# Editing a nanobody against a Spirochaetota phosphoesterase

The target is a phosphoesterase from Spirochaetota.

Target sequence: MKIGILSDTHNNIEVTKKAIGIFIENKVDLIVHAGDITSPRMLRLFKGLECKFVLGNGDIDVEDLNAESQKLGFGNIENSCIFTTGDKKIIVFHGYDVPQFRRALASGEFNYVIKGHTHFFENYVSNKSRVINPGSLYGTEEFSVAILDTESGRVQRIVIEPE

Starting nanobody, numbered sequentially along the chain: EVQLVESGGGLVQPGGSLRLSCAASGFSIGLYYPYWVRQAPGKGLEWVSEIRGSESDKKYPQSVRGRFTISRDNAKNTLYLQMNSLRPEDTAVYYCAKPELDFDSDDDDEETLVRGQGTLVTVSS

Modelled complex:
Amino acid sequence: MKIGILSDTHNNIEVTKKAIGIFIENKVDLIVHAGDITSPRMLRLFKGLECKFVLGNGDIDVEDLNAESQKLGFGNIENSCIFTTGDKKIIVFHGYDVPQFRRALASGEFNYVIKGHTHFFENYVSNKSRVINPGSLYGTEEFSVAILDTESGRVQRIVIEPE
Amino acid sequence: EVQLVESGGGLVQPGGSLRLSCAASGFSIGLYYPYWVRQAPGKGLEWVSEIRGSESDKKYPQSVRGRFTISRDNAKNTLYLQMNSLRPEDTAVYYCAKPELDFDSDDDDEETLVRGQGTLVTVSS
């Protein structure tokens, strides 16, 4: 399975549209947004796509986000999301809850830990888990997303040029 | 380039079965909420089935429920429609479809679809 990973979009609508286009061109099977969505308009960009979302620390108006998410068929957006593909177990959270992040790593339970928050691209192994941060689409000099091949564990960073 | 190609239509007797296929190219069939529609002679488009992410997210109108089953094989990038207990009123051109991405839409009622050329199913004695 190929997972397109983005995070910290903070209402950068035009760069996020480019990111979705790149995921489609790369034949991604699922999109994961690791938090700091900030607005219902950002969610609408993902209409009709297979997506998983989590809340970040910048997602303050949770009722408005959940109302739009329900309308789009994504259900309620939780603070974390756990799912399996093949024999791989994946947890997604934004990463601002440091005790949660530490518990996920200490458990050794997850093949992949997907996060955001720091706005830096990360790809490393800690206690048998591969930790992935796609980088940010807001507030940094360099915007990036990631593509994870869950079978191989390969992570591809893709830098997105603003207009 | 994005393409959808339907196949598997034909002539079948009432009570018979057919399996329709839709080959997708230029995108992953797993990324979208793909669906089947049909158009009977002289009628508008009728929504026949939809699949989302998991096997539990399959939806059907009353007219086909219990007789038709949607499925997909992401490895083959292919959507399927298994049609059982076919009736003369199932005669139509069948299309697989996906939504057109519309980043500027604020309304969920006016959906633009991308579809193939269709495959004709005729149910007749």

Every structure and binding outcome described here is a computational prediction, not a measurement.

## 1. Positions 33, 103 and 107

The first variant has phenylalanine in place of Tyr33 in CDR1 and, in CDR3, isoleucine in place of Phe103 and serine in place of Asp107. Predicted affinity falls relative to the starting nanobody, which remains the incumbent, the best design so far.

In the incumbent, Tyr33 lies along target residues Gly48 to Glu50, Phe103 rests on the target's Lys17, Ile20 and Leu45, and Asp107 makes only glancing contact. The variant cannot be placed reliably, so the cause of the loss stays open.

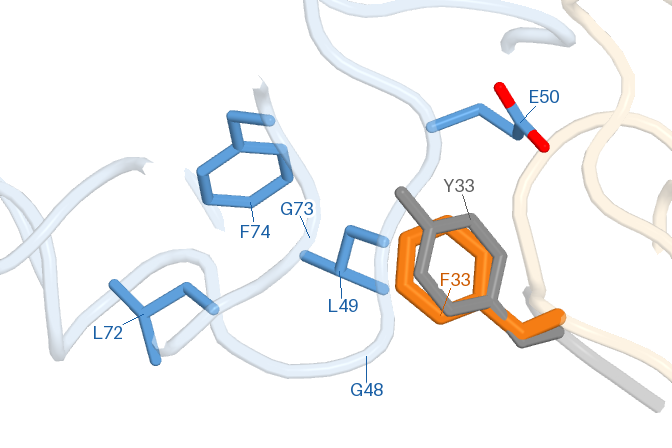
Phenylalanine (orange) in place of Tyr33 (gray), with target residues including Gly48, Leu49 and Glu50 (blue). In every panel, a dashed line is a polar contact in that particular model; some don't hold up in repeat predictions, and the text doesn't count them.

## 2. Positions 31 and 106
^^^^
▶ _Problem requirements_
Report every line of the records that contains the word "Amino".

▶ _Result of the exercise_
Amino acid sequence: MKIGILSDTHNNIEVTKKAIGIFIENKVDLIVHAGDITSPRMLRLFKGLECKFVLGNGDIDVEDLNAESQKLGFGNIENSCIFTTGDKKIIVFHGYDVPQFRRALASGEFNYVIKGHTHFFENYVSNKSRVINPGSLYGTEEFSVAILDTESGRVQRIVIEPE
Amino acid sequence: EVQLVESGGGLVQPGGSLRLSCAASGFSIGLYYPYWVRQAPGKGLEWVSEIRGSESDKKYPQSVRGRFTISRDNAKNTLYLQMNSLRPEDTAVYYCAKPELDFDSDDDDEETLVRGQGTLVTVSS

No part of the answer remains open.